4924 km nous ont séparées pendant 4 mois. J'étais à Dakar au Sénégal et Lætitia était à Brouville en France.
Là-bas, je dessinais, je photographiais, j'écrivais, j'enregistrais, puis j'envoyais mes télégrammes.
Lætitia m'a répondu en poèmes, sur cette ville qu'elle découvrait au fil de ces notes.
La collaboration continue, toujours à distance. Le retour fait autant parti du voyage que le voyage lui-même.
"Soudoul gnibi touki dou nekh."

jeudi 3 avril 2014

à l'image de ses poteaux électriques

Ce matin, je suis partie tôt. J'ai quitté Yoff avec mes écouteurs sur les oreilles, Victor Démé en fond sonore, sa guitare, sa voix et son rythme apaisant pour me calmer. J'ai marché sur la plage, cette plage de Yoff dont je ne me lasserai jamais. Au loin, il n'y a plus d'horizon, la mosquée de Camberène flotte au dessus de la mer, qui ne fait qu'un avec ce ciel, terrain de jeux des éperviers et des avions. A chaque fois, je suis émerveillée, à chaque fois je reprends les mêmes photos. Mais cela n'a pas réussi à me calmer.

J'étais énervée, fatiguée par ce pays, fatiguée qu'on m'appelle la toubab, la blanche en wolof, à tout bout de champ, fatiguée qu'on ne pense qu'à me demander si je suis mariée (d'ailleurs j'ai décidé de l'être mais cela ne change pas grand chose), fatiguée que la plupart des relations humaines soient biaisées à cause de ma couleur de peau, de l'argent que j'ai soit-disant, de la possibilité de m'arnaquer, fatiguée de passer la moitié de mon temps à attendre, fatiguée.

Fatiguée de risquer de me faire écraser par un taxi ou percuter par une charrette, de me devoir me comprimer en 12 pour laisser passer quelqu'un dans le bus, de manquer de me casser la jambe parce que le bus redémarre alors que je suis entrain de descendre, de me faire doubler à la boutique parce qu'il faut jouer des coudes pour se faire servir. A c'est sur, au moins, ici, j'apprends à me faire entendre et à ce que personne ne me marche sur les pieds, et en wolof SVP!

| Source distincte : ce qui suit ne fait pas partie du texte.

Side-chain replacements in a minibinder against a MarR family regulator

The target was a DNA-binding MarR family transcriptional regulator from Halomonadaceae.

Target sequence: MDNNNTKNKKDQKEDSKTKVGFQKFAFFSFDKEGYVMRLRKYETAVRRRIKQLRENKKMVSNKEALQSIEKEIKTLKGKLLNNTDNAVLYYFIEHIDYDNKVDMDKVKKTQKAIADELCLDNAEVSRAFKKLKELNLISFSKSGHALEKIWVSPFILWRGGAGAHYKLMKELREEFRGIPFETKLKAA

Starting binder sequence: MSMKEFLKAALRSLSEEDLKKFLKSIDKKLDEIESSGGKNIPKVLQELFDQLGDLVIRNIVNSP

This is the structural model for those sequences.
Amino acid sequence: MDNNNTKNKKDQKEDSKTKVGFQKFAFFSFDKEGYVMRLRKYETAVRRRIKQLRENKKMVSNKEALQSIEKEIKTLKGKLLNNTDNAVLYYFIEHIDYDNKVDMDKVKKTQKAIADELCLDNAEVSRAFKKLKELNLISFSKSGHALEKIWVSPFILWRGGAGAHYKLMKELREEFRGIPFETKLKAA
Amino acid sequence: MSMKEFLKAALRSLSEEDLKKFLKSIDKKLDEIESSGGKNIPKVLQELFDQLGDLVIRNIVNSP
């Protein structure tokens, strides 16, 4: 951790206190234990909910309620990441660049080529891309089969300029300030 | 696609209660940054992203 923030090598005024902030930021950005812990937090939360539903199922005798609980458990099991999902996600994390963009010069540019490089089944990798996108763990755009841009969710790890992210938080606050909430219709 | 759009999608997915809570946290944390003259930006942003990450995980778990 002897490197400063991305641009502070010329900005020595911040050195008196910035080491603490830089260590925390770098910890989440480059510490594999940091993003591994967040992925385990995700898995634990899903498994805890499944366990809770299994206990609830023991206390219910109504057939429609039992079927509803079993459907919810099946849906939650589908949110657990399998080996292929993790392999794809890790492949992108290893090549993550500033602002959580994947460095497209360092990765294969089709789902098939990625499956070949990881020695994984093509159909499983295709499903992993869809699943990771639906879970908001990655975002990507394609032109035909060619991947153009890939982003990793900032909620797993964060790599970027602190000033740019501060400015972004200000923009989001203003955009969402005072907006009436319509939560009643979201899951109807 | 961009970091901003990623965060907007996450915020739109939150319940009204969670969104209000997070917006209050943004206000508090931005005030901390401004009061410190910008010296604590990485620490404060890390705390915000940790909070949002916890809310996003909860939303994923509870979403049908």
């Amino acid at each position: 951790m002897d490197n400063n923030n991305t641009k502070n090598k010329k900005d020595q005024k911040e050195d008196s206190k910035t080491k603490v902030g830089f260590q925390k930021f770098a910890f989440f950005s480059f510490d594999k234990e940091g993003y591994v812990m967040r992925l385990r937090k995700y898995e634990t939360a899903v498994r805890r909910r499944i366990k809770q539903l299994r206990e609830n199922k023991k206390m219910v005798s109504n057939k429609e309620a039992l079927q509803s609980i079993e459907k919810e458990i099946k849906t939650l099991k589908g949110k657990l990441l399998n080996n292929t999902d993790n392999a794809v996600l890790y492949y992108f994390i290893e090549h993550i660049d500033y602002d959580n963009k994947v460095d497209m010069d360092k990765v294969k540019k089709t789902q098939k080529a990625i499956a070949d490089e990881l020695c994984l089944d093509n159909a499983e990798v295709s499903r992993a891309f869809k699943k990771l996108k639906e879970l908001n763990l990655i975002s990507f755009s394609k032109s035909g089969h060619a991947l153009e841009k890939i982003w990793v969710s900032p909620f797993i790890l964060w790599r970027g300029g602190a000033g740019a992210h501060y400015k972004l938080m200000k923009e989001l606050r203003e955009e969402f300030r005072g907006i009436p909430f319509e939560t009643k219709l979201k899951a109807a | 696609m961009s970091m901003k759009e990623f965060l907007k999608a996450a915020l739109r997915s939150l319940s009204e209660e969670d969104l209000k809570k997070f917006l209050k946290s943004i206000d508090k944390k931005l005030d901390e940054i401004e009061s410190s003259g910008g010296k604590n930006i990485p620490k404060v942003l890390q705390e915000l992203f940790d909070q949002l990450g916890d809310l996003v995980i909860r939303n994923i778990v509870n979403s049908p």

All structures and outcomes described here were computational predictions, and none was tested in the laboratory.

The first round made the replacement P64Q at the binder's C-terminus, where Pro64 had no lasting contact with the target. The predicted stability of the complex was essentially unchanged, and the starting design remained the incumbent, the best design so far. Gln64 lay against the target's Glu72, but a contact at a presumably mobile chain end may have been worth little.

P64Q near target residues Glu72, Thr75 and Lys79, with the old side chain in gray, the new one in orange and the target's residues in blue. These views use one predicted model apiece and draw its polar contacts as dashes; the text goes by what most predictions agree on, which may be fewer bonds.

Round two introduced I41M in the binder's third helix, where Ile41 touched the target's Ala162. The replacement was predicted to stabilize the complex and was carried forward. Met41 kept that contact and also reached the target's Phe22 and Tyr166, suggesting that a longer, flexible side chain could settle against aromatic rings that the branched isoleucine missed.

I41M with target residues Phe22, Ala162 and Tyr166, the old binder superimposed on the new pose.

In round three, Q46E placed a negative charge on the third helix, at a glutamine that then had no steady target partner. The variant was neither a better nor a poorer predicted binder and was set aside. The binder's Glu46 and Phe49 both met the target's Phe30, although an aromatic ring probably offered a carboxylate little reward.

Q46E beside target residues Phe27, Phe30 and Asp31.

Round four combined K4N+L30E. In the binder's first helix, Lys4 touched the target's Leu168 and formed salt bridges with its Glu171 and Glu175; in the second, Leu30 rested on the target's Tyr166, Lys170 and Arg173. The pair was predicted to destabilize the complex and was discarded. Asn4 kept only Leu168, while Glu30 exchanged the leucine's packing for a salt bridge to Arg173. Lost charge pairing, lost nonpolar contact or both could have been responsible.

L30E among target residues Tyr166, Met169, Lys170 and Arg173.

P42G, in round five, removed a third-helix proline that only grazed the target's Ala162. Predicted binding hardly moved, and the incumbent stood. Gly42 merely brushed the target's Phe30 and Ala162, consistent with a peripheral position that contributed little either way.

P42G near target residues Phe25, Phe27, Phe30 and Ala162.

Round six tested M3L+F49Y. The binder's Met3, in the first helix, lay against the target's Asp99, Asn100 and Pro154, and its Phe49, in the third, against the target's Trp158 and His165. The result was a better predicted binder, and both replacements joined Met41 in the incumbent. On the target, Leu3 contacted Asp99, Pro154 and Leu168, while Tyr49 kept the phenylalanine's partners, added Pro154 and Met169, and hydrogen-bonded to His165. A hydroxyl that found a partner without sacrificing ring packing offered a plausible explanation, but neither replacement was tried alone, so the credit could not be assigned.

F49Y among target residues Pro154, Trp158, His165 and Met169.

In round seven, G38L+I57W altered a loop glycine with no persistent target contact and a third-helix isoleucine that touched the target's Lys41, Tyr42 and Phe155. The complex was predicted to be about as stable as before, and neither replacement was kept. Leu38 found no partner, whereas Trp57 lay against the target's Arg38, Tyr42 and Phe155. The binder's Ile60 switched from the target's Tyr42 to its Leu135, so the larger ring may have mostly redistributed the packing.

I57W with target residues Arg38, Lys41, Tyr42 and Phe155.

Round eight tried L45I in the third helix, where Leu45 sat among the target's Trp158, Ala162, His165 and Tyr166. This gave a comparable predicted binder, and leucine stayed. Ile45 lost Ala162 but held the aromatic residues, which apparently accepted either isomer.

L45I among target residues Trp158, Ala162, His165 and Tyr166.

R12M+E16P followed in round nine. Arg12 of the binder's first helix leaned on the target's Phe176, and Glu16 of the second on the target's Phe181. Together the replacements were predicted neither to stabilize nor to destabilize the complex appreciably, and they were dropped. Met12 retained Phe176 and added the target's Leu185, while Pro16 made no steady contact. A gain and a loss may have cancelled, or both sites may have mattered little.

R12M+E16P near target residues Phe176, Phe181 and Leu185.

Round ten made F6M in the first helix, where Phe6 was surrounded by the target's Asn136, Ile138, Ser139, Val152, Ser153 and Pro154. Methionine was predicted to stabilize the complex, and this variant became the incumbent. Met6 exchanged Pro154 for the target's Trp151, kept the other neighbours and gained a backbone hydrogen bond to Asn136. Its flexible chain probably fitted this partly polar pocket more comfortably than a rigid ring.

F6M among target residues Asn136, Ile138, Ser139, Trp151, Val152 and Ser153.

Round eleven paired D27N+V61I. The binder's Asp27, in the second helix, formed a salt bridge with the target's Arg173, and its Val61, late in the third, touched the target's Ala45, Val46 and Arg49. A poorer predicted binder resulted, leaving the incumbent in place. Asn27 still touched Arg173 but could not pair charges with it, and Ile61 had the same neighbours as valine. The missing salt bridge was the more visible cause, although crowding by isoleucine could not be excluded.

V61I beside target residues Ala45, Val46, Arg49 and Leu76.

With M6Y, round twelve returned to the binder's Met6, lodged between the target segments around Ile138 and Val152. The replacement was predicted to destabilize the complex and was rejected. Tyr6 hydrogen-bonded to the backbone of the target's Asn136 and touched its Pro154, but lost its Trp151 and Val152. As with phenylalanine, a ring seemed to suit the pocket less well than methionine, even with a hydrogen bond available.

Ce matin, dans le bus, j'ai croisé un aveugle. Comment être aveugle à Dakar... mais comment...
C'est risquer sa vie à chaque instant, il n'y a aucune ligne droite, aucun repère qu'il ne peut suivre, chaque chemin est semé d'embûches, de gravas, de sables, de trous, de moutons. Les trottoirs sont des espaces de travail pas de circulation. Marcher sur le trottoir? non, non, on est attiré irrémédiablement par la route, on ne marche que sur la route et à partir de 17h, à la médina, même sur la route il est difficile de marcher. Celle-ci se transforme en terrain de foot. 4 cailloux et le tour est joué. Mais le taxi arrivera à passer.

Hier, le bus a pris le rond point à l'envers, un autre a roulé sur la piste de terre à côté de la route, un autre s'est arrêté deux fois sur le trajet pour reprendre de l'essence à la pompe. Avant-hier, la fenêtre qui donne sur le patio est tombée dans la cour alors que j'essayais de la fermer à 23h. Elle est venue s'exploser un étage plus bas après avoir été légèrement ralentie par quelques fils à linge. Pendant la journée, la famille du rez-de-chaussée cuisine, lave, joue dans cette cour. On a frôlé le drame.


Ce matin, après avoir marché sur la plage, j'ai pris la route de la ville, j'ai vu encore au-dessus de moi ces poteaux électriques anarchiques, emmêlés, un tas de nœud impossible à dénouer, dangereux, où chacun vient comme il le souhaite se brancher, à l'arrache. Je crois que ce pays est à l'image de ces poteaux. Un tas de nœuds. En tout cas, je le vis comme cela en ce moment.